Herr, ich will das, was geschieht annehmen

als eine Chance zur Veränderung und zum Wachstum.

Herr,

all unser vermeintliches Wissen,

all unsere Erklärungen,

all unsere Denkmodelle und Deutungen greifen zu kurz,

denn dein Horizont ist weiter als unserer

und deine Gedanken sind größer als unsere.

Aber die Chance,

meine Einstellungen und mein Verhalten zu ändern

und zu wachsen hin zu dir,

hin zu dem Menschen, den du in mir siehst,

die will ich heute nutzen.

Danke.

Amen

Ada
um 06:57 Uhr am 17.07.2021
Gott, Vater und Mutter im Himmel,

überall auf der Welt leben Menschen,

die zerbrochenen Herzens sind und verwundet an Leib und Seele.

Überall auf der Welt gibt es Krankheit, Trauer, Gewalt, Bedrohung, Verletzung und Verfolgung

und so viel von dem Leid ist menschengemacht...

Was tun wir einander an?

Wo verursachen wir selber Leid, fügen anderen Menschen Leid zu? 

Wo sehen wir weg und laden durch unser Nichtstun Schuld auf uns?

Wie oft ergreifen wir Hände nicht,

die uns Schwache entgegenstrecken,

sind nicht bereit zum nötigen Verzicht

und auch nicht dazu, wirklich Verantwortung zu übernehmen für unser Handeln?

Wie oft dient das Nichstun der "Anderen" unserer Rechtfertigung? 

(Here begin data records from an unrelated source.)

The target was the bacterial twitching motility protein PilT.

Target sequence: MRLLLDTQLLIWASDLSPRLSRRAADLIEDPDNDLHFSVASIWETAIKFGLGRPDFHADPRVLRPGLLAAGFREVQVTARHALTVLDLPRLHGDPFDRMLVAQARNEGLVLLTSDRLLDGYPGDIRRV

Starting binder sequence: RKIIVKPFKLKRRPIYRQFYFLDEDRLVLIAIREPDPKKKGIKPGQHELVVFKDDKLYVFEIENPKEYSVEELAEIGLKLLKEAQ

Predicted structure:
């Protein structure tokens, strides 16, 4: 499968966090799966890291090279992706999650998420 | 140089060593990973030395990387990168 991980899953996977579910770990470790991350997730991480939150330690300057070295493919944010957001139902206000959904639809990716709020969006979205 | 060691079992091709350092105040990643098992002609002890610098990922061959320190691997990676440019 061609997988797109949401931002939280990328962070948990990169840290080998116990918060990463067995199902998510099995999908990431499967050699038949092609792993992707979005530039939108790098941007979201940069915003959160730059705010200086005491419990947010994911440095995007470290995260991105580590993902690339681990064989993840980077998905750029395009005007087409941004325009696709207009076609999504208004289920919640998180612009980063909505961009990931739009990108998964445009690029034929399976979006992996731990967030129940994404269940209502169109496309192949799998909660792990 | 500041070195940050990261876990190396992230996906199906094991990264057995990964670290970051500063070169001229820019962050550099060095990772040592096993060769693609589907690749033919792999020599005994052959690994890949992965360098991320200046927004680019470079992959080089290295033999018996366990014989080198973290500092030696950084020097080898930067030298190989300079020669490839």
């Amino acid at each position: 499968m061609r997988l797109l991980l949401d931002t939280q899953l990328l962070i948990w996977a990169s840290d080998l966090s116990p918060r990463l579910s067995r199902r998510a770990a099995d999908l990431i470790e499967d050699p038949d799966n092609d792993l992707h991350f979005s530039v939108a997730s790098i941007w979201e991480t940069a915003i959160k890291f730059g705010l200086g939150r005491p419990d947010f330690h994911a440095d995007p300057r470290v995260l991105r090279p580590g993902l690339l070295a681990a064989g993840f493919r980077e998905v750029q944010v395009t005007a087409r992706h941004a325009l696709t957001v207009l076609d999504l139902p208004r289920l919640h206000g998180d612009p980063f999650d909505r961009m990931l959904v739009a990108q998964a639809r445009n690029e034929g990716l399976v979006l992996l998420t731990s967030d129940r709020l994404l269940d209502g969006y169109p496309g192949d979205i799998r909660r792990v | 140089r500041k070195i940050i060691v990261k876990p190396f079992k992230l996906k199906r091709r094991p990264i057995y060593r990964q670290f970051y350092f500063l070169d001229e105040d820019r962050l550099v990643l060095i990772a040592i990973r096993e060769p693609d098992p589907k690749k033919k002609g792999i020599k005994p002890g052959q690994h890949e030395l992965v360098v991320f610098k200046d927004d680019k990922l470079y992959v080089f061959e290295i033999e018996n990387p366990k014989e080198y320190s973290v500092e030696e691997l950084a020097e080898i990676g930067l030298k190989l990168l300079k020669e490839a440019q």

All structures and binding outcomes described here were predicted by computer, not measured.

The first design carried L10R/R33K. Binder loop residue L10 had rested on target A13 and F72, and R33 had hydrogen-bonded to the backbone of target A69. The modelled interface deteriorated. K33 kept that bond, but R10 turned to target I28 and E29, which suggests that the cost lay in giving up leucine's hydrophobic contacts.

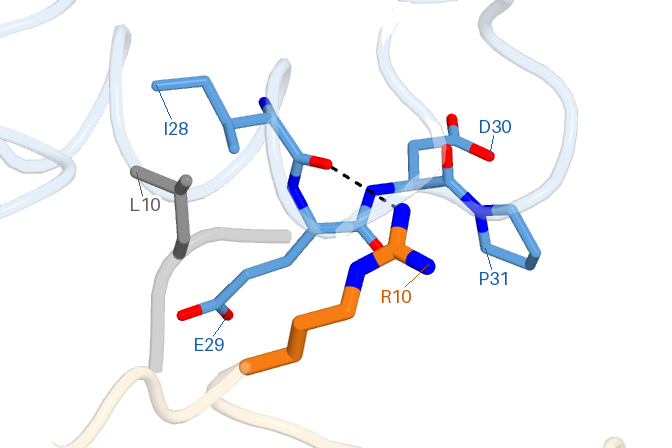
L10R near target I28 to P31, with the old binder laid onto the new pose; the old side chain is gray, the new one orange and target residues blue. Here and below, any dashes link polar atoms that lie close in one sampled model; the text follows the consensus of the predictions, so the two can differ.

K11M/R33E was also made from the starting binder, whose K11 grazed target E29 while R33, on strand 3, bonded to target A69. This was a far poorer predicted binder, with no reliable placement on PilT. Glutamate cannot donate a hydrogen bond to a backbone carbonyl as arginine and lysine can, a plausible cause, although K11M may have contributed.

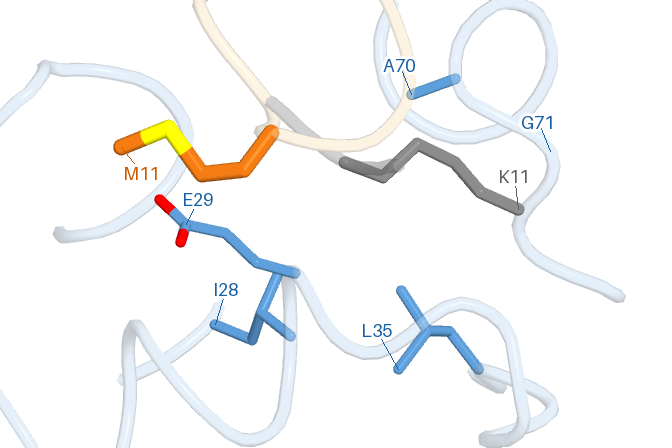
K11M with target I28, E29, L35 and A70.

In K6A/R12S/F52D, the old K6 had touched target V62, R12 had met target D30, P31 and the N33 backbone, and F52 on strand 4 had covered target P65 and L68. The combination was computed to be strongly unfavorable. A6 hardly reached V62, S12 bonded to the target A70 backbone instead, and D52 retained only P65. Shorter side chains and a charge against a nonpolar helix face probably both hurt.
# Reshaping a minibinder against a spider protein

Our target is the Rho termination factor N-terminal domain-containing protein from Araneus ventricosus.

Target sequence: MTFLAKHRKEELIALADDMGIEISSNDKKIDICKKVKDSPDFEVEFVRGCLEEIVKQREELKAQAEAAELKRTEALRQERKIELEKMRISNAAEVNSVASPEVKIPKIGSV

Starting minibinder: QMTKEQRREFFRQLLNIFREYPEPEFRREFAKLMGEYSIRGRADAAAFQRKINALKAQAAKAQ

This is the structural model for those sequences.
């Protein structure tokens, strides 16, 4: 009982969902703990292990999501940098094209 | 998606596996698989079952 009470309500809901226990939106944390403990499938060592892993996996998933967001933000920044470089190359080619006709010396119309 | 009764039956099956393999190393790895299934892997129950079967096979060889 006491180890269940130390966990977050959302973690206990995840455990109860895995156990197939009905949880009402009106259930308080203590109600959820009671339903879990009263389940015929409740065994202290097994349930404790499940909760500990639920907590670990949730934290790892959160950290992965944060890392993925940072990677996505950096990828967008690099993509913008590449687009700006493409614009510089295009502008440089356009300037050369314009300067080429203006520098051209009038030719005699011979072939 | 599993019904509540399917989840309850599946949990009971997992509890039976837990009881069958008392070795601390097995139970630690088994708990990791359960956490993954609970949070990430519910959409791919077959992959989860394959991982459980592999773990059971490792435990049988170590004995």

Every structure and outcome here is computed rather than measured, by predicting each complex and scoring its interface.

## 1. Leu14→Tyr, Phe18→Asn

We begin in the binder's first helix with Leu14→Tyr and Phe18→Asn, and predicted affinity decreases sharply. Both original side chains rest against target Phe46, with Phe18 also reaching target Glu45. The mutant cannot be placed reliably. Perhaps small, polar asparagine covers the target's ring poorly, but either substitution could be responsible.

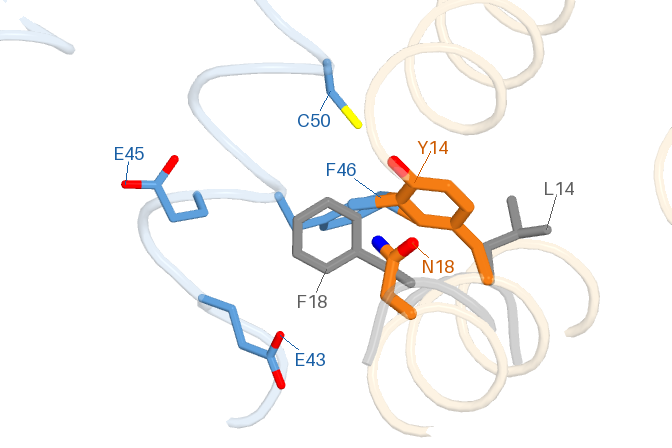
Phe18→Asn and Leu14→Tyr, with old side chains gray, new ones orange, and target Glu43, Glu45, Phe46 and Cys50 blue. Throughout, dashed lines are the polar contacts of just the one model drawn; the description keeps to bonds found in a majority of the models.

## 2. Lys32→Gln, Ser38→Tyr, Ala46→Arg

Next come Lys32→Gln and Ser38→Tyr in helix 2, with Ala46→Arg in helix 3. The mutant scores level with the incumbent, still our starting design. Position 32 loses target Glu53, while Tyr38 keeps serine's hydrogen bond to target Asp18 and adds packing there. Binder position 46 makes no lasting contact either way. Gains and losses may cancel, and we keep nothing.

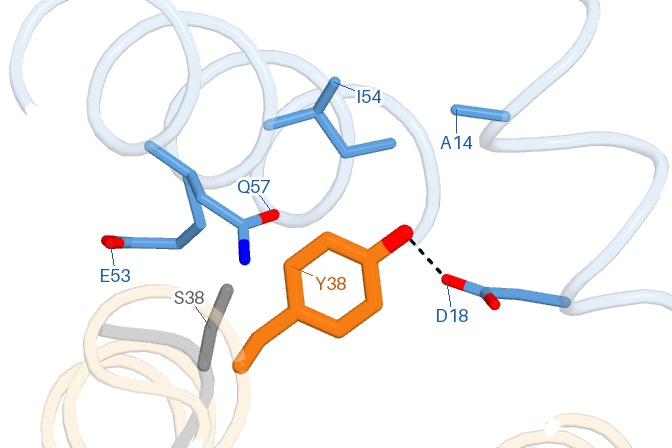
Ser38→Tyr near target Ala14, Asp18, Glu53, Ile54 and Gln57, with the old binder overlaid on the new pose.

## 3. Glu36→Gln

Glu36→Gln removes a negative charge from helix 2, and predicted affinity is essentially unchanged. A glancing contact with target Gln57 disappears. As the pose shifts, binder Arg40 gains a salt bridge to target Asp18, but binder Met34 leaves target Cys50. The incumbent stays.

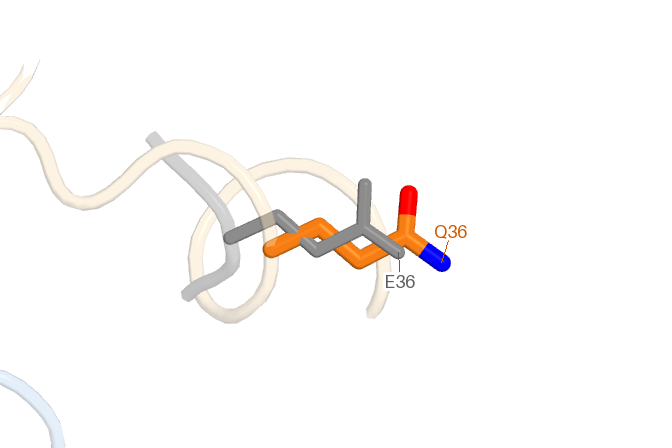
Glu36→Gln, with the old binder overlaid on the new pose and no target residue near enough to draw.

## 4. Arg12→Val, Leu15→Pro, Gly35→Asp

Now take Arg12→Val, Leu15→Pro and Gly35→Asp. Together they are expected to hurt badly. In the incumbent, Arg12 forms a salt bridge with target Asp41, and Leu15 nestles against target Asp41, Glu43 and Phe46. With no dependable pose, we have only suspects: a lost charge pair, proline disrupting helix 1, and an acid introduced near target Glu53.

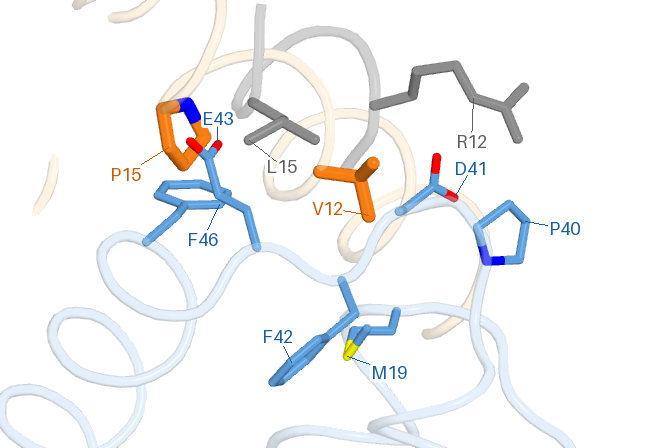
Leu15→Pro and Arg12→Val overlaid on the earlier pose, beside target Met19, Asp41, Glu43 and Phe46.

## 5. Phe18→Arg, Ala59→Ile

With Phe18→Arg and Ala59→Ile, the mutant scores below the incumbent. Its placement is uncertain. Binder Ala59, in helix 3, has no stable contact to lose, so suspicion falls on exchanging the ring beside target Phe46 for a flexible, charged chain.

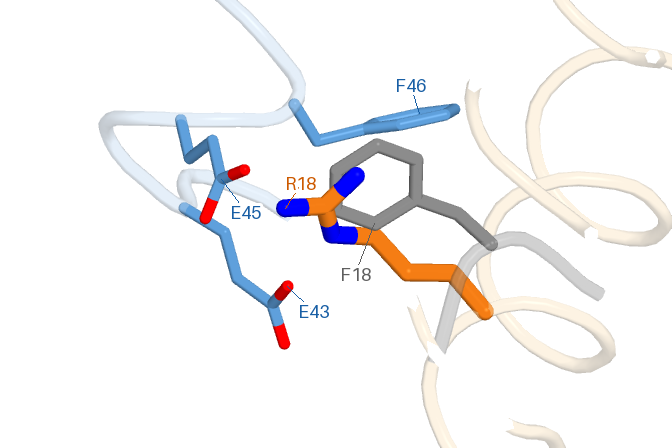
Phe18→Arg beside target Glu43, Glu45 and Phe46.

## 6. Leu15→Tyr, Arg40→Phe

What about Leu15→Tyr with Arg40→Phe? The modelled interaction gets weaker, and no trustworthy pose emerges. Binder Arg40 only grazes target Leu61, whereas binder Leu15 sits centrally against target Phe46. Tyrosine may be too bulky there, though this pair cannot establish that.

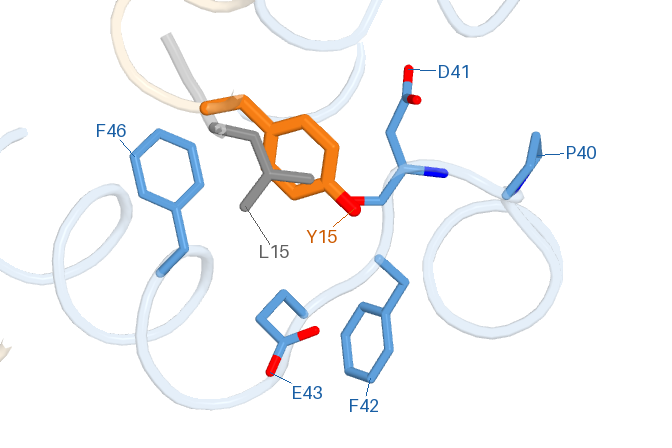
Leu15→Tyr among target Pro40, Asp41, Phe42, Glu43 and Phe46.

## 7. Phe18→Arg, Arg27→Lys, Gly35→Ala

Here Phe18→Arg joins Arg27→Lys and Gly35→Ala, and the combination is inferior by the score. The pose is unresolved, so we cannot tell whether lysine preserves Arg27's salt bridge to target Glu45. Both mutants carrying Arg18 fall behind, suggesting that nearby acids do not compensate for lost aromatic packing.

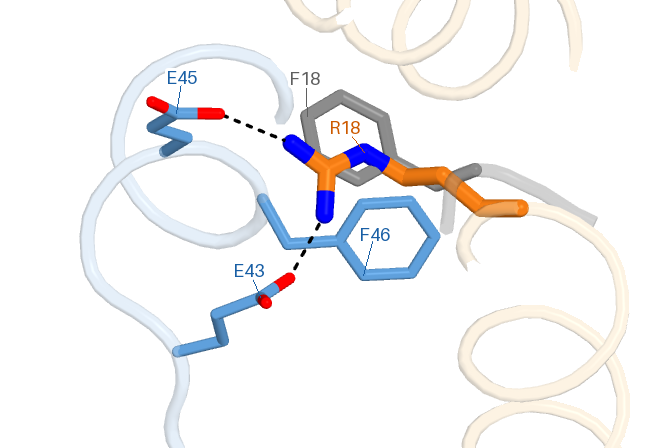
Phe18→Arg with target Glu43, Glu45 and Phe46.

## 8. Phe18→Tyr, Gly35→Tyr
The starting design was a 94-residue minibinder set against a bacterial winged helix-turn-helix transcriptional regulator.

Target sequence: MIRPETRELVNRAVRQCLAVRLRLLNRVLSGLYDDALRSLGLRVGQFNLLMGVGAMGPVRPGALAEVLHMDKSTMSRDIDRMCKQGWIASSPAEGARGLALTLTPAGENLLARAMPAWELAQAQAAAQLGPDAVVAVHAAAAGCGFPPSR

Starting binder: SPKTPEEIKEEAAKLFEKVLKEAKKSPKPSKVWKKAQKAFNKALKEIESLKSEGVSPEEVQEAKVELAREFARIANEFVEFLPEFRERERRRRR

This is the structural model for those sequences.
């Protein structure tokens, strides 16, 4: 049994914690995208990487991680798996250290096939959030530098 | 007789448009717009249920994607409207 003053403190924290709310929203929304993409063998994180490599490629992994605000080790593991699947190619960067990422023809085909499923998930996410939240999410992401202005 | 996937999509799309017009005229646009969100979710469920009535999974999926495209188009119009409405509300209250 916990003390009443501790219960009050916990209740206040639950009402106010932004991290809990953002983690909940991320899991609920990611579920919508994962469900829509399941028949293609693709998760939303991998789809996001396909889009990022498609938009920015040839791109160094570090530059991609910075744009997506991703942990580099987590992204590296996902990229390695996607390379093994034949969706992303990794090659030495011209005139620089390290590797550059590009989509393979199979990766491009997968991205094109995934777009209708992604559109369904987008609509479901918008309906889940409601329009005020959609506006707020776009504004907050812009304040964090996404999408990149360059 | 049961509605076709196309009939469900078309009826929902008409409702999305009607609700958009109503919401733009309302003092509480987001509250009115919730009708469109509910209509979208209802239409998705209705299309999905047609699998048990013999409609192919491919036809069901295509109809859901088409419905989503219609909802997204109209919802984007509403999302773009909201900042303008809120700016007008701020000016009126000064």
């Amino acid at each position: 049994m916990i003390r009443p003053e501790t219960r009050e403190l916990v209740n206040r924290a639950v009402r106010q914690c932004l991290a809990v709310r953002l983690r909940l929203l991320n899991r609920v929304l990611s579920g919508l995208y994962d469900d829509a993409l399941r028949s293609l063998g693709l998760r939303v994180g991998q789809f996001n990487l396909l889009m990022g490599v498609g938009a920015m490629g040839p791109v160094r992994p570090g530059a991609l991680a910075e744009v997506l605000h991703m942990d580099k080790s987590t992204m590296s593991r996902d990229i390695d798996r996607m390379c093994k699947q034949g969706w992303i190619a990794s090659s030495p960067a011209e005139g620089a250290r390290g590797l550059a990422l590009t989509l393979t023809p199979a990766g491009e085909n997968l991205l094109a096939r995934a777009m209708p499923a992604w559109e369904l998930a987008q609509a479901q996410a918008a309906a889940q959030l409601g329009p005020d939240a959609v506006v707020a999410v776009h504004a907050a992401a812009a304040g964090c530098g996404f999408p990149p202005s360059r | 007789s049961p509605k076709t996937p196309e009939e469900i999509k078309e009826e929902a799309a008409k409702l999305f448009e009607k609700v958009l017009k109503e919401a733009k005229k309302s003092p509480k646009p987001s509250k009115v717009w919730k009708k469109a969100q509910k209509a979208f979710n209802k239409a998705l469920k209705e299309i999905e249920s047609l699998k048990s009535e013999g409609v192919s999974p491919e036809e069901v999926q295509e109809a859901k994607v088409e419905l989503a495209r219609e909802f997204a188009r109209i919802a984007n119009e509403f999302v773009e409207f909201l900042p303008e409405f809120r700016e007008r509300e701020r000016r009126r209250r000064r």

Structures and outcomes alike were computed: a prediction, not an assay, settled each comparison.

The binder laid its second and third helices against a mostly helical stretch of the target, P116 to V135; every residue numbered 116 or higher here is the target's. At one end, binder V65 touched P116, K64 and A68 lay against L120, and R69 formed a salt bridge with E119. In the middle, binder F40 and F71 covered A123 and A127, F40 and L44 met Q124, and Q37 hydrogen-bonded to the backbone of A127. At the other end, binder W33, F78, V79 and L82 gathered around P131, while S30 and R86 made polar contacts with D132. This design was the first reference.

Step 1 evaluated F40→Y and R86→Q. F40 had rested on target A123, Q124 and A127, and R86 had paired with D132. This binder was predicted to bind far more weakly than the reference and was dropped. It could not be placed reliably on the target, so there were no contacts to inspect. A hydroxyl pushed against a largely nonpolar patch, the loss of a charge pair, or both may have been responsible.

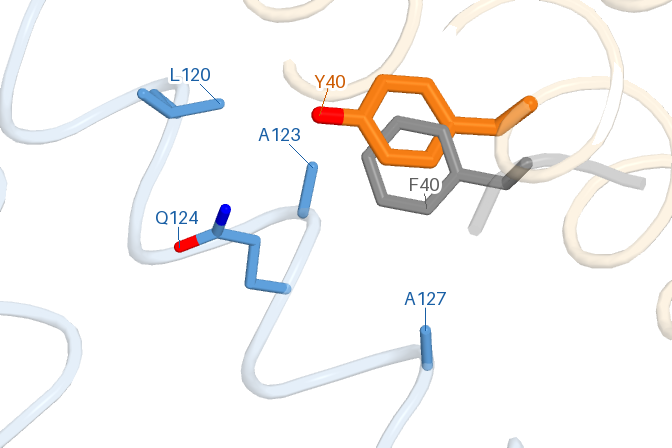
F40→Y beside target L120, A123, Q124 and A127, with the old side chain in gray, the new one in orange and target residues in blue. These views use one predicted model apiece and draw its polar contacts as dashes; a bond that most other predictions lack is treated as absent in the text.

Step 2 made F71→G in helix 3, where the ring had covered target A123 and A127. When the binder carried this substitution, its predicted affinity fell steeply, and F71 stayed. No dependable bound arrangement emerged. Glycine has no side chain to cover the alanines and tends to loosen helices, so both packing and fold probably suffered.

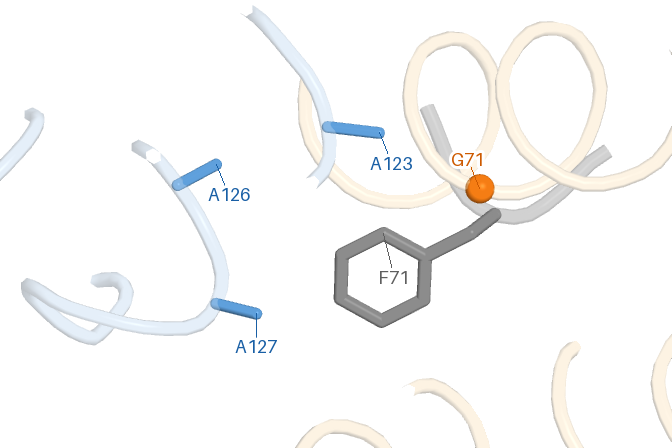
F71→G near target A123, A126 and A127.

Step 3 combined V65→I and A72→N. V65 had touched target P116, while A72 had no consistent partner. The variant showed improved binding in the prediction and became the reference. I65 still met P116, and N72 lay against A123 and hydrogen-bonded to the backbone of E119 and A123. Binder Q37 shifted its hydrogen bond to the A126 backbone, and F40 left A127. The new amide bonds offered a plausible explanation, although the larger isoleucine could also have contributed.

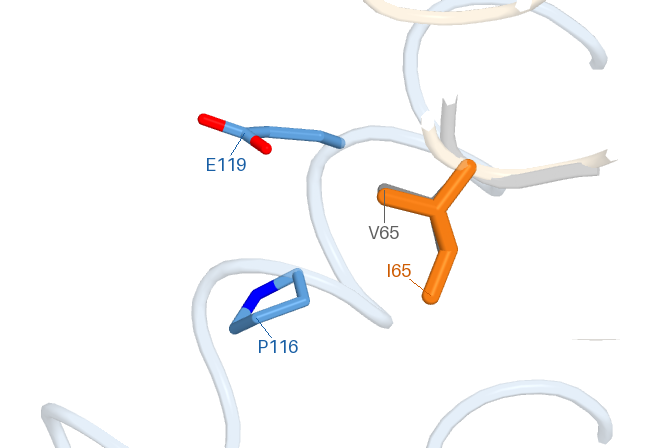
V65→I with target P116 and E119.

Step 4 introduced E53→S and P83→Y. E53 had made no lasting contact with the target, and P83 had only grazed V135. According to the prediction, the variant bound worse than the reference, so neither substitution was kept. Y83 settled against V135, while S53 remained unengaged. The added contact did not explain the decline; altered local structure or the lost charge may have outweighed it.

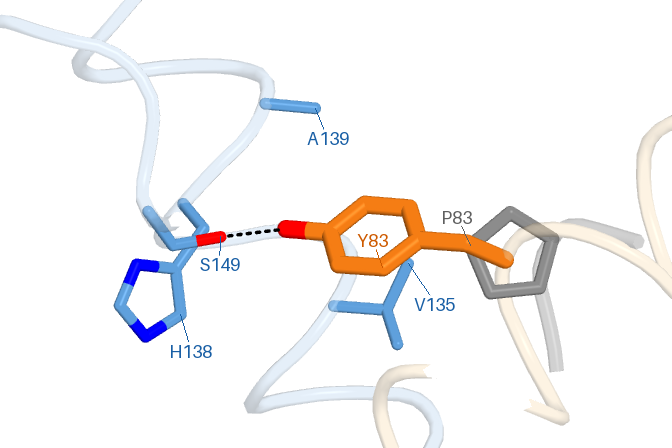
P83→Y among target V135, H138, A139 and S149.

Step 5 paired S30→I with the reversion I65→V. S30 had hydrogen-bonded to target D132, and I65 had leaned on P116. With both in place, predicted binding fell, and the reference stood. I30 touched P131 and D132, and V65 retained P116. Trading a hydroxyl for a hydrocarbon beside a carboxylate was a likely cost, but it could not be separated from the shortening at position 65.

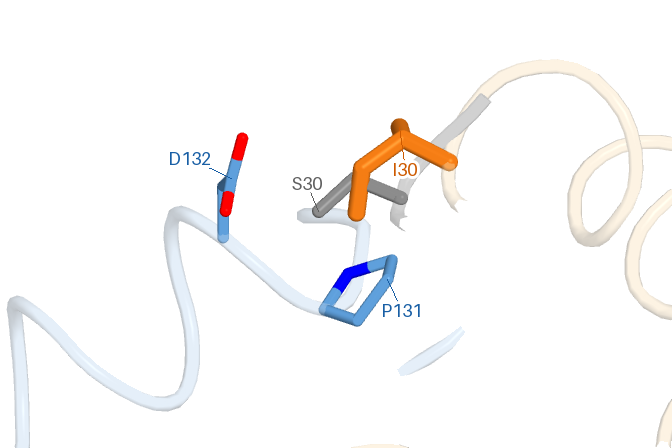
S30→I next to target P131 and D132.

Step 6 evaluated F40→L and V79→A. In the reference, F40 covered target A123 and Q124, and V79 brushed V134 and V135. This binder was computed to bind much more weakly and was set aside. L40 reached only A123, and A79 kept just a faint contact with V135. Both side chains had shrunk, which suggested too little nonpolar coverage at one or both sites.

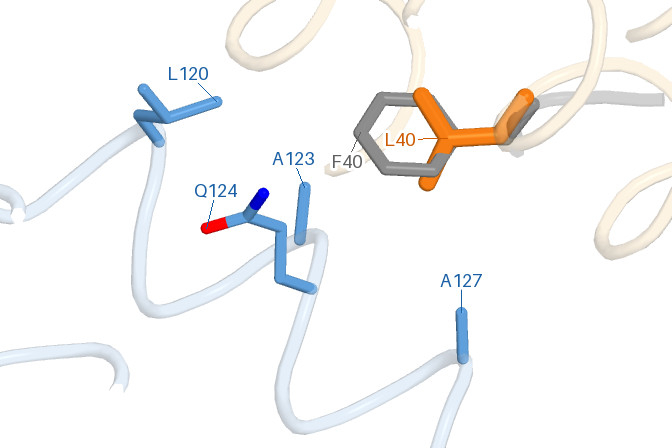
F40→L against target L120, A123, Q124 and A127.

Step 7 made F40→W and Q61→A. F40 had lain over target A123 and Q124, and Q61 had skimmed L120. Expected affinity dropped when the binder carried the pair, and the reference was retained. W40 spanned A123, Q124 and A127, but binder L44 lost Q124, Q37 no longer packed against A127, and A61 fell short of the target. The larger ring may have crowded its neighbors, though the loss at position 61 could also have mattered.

Wie oft schieben wir Politikern und Machtinhabern und den "Großen" in der Wirtschaft alle Verantwortung zu?

Gott,

du siehst all unsere Schuld und vergibst sie uns,

du siehst unsere Wunden und verbindest sie,

du hast den Stein weggewälzt von unserem Grab

und bist uns in Jesus ganz nah.

Du schenkst uns,

dass wir keine Angst mehr vor dem Tod haben müssen.

Unser Leben ist ganz und gar und ewig in deiner Hand geborgen.

Hilf uns,

dass wir die Freiheit, die du uns gegeben hast, in deinem Sinne nutzen.